[What is needed]:
Return every line of the records that includes the string "chance".

[[ Data to process, beginning ]]

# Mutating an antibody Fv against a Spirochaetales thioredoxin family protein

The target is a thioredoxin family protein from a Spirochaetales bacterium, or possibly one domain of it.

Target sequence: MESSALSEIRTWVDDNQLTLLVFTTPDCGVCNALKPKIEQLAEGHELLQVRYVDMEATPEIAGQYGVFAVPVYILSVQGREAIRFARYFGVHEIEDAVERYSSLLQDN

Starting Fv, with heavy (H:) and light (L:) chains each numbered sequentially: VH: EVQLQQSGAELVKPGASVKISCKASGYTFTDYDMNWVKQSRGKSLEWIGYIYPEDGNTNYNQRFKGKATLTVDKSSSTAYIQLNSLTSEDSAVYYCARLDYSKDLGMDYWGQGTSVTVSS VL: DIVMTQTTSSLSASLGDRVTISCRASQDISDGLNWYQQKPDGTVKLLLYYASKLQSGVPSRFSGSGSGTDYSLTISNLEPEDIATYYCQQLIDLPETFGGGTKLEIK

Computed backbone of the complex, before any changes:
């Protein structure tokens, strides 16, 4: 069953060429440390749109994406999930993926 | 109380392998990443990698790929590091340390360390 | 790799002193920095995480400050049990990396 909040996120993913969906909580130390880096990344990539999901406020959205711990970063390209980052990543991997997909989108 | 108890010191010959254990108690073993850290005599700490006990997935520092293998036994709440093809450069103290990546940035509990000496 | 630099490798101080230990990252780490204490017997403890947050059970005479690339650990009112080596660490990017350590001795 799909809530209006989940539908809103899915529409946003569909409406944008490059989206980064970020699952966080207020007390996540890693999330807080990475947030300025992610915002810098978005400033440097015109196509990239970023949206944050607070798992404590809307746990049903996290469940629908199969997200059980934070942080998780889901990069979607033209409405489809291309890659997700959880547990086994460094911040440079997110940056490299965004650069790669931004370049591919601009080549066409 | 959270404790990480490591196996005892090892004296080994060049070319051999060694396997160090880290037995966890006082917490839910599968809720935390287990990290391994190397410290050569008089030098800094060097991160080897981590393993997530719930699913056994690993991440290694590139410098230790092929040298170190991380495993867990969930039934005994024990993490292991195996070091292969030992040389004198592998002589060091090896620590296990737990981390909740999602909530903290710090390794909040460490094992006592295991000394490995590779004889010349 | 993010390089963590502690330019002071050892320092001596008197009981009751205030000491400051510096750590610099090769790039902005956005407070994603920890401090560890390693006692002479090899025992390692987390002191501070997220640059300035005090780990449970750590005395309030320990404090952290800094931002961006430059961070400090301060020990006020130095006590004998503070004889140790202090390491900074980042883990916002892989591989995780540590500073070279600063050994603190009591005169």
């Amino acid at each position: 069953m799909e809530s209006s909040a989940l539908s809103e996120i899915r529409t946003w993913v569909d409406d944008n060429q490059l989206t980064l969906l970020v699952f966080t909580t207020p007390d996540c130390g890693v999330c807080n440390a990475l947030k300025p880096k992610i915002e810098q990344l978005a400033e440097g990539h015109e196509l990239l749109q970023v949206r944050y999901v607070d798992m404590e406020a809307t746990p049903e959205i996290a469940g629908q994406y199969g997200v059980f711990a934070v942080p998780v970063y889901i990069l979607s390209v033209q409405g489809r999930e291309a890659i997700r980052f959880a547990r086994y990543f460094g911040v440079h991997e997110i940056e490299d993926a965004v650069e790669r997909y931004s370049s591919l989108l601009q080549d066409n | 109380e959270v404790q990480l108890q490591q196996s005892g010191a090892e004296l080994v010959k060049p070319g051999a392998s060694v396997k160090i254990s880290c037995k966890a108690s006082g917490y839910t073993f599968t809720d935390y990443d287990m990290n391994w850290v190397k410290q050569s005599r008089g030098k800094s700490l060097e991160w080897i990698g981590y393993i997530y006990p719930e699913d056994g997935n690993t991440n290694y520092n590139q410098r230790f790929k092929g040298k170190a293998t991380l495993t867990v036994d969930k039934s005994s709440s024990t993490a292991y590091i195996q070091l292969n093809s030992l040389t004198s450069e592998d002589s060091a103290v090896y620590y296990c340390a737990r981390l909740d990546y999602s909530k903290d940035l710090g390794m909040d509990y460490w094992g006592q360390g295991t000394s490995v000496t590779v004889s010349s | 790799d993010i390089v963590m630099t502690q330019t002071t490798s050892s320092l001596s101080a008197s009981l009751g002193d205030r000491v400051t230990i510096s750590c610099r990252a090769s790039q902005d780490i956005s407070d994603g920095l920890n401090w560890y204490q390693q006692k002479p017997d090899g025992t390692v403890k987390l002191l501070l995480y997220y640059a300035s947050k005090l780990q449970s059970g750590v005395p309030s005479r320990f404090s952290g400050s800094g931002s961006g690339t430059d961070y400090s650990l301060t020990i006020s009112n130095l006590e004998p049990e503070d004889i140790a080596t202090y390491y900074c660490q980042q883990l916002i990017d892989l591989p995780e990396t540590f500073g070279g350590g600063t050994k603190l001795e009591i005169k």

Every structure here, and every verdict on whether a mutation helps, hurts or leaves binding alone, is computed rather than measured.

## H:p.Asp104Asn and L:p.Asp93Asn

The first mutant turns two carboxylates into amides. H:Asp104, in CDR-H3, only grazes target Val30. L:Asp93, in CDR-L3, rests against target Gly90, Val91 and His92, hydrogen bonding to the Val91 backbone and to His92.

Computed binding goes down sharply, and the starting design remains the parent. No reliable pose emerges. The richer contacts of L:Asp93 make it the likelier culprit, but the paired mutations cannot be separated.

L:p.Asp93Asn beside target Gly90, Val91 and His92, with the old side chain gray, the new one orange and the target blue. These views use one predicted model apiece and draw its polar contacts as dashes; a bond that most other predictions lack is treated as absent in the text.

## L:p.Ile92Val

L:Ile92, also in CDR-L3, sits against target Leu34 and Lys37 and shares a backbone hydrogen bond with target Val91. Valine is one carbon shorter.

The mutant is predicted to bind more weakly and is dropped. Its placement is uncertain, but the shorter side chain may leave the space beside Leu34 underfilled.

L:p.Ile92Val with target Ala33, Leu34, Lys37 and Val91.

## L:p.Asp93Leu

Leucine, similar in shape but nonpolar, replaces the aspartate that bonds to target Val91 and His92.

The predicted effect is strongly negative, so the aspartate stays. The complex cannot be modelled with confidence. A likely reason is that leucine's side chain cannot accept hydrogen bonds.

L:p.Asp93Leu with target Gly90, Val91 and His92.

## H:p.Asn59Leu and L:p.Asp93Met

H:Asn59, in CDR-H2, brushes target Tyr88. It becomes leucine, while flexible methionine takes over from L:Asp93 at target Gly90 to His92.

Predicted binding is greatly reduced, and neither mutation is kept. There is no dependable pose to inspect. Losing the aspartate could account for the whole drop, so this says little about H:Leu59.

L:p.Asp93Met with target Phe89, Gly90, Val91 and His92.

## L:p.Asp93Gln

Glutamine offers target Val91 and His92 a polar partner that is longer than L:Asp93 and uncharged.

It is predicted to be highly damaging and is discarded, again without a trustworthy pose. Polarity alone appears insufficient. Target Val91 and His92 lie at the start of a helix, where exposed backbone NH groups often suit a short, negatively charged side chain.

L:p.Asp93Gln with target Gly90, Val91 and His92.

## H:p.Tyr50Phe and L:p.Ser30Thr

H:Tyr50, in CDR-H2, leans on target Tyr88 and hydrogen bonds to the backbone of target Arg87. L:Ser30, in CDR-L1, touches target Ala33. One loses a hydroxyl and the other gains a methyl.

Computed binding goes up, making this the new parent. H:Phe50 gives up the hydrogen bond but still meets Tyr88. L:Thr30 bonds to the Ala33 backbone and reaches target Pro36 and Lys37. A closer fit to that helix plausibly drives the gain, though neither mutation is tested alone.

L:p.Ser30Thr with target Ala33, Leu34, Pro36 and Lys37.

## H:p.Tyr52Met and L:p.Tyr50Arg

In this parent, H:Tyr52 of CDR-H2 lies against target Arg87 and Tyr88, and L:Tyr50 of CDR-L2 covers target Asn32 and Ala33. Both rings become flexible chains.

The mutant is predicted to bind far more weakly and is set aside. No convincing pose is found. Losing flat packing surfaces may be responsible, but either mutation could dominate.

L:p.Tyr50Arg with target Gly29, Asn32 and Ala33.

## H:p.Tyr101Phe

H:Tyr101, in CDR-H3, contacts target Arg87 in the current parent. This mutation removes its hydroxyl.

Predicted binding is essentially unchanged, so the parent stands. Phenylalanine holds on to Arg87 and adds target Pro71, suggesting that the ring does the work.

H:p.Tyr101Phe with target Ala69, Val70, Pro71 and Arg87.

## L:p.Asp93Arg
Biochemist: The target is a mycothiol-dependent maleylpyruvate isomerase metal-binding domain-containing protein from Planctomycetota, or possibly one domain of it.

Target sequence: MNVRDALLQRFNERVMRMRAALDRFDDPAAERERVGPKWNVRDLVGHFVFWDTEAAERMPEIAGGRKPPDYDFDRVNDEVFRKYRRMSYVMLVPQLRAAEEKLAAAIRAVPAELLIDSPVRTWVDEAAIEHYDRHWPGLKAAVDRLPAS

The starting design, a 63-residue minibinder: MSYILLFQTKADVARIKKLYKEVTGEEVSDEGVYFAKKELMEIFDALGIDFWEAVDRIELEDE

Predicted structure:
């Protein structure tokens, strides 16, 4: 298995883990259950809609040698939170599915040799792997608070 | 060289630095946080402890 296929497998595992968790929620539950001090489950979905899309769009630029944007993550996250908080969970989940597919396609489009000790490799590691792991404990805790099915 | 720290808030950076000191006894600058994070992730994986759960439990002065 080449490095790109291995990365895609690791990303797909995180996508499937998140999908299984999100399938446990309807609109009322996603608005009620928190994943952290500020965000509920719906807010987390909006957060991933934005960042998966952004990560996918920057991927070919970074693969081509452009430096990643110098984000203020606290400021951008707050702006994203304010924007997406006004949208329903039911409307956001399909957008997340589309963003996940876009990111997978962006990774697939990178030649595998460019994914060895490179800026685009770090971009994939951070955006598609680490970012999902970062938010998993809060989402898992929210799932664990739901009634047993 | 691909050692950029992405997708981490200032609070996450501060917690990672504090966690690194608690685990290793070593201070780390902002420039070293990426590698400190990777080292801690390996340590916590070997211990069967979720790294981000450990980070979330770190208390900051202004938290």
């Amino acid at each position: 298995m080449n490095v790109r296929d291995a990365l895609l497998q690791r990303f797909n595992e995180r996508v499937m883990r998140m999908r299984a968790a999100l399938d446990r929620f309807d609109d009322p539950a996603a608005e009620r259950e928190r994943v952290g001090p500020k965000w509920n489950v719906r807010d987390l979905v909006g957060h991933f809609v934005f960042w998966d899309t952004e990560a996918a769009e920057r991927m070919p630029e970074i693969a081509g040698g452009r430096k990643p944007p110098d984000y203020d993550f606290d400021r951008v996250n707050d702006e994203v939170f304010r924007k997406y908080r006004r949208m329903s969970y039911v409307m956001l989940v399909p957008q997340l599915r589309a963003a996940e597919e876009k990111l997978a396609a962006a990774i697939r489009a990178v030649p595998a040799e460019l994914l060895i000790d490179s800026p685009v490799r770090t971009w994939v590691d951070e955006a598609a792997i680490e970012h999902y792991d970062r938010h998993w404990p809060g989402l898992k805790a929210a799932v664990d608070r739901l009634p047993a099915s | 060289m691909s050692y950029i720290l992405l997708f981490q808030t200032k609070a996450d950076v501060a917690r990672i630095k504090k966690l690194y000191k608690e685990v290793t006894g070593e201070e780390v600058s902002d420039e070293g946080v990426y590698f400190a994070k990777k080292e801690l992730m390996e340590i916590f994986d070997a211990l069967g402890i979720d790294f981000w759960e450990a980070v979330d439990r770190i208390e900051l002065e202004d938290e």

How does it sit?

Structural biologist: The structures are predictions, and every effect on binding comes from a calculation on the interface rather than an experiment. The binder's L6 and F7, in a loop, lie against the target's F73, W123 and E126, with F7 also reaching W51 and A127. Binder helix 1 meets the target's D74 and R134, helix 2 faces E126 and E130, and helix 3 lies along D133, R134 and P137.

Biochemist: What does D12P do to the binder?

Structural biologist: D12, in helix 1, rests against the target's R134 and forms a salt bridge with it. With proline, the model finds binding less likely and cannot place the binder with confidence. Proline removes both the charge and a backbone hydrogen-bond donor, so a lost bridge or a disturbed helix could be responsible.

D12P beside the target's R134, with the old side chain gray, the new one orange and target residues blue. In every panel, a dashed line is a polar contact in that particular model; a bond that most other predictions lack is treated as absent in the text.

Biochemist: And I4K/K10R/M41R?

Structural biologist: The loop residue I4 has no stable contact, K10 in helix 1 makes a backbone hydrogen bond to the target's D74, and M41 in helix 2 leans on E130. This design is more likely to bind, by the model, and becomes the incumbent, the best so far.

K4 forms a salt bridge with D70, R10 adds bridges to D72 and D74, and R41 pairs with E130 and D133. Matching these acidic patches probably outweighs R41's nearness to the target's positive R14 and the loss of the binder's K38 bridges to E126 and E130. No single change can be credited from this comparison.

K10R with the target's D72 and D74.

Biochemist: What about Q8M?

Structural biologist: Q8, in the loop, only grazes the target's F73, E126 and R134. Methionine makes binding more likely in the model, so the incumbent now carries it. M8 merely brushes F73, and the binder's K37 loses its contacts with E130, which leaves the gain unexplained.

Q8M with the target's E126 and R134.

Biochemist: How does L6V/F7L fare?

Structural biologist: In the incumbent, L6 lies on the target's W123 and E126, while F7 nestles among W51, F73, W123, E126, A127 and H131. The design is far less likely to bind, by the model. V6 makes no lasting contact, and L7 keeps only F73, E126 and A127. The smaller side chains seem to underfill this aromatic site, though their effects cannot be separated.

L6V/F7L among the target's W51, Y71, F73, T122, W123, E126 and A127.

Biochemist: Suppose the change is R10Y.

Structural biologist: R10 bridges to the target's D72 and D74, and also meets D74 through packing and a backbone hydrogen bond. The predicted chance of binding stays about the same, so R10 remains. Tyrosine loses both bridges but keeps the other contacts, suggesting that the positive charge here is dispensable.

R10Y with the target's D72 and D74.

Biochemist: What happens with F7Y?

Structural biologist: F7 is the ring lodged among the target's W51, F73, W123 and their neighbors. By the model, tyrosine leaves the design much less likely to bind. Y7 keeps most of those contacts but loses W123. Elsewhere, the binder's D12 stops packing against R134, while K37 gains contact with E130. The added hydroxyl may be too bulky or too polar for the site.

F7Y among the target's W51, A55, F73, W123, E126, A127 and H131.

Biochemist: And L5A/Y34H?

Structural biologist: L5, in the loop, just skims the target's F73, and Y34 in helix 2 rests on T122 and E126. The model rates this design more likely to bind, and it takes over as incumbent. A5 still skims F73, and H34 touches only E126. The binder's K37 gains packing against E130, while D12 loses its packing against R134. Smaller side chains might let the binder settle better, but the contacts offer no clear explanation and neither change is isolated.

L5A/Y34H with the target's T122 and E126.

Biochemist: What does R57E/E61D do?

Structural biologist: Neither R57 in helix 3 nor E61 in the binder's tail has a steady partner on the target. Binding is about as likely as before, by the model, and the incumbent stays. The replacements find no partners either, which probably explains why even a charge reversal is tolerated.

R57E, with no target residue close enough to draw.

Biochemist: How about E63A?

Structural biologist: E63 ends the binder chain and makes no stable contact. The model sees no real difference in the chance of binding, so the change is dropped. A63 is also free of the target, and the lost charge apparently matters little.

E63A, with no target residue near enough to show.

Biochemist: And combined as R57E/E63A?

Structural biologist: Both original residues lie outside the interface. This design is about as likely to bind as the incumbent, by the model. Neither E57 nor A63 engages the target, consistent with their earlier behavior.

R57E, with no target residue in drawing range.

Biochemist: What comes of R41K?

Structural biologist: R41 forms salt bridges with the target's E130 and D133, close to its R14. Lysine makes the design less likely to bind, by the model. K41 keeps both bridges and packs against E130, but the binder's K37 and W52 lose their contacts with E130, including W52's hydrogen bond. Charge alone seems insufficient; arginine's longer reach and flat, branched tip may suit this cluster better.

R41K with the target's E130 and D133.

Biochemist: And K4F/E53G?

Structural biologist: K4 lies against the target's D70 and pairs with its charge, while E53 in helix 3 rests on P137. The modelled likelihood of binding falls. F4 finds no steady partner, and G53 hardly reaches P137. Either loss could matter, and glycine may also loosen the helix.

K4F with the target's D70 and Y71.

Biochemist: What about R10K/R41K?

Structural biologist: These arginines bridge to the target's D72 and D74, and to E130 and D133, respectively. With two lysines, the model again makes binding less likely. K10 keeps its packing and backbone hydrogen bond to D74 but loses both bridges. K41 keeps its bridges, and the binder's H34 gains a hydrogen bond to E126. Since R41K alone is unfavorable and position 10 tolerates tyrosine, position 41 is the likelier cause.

[[ Data to process, end ]]

[Exercise output]:
Structural biologist: R10 bridges to the target's D72 and D74, and also meets D74 through packing and a backbone hydrogen bond. The predicted chance of binding stays about the same, so R10 remains. Tyrosine loses both bridges but keeps the other contacts, suggesting that the positive charge here is dispensable.
Structural biologist: E63 ends the binder chain and makes no stable contact. The model sees no real difference in the chance of binding, so the change is dropped. A63 is also free of the target, and the lost charge apparently matters little.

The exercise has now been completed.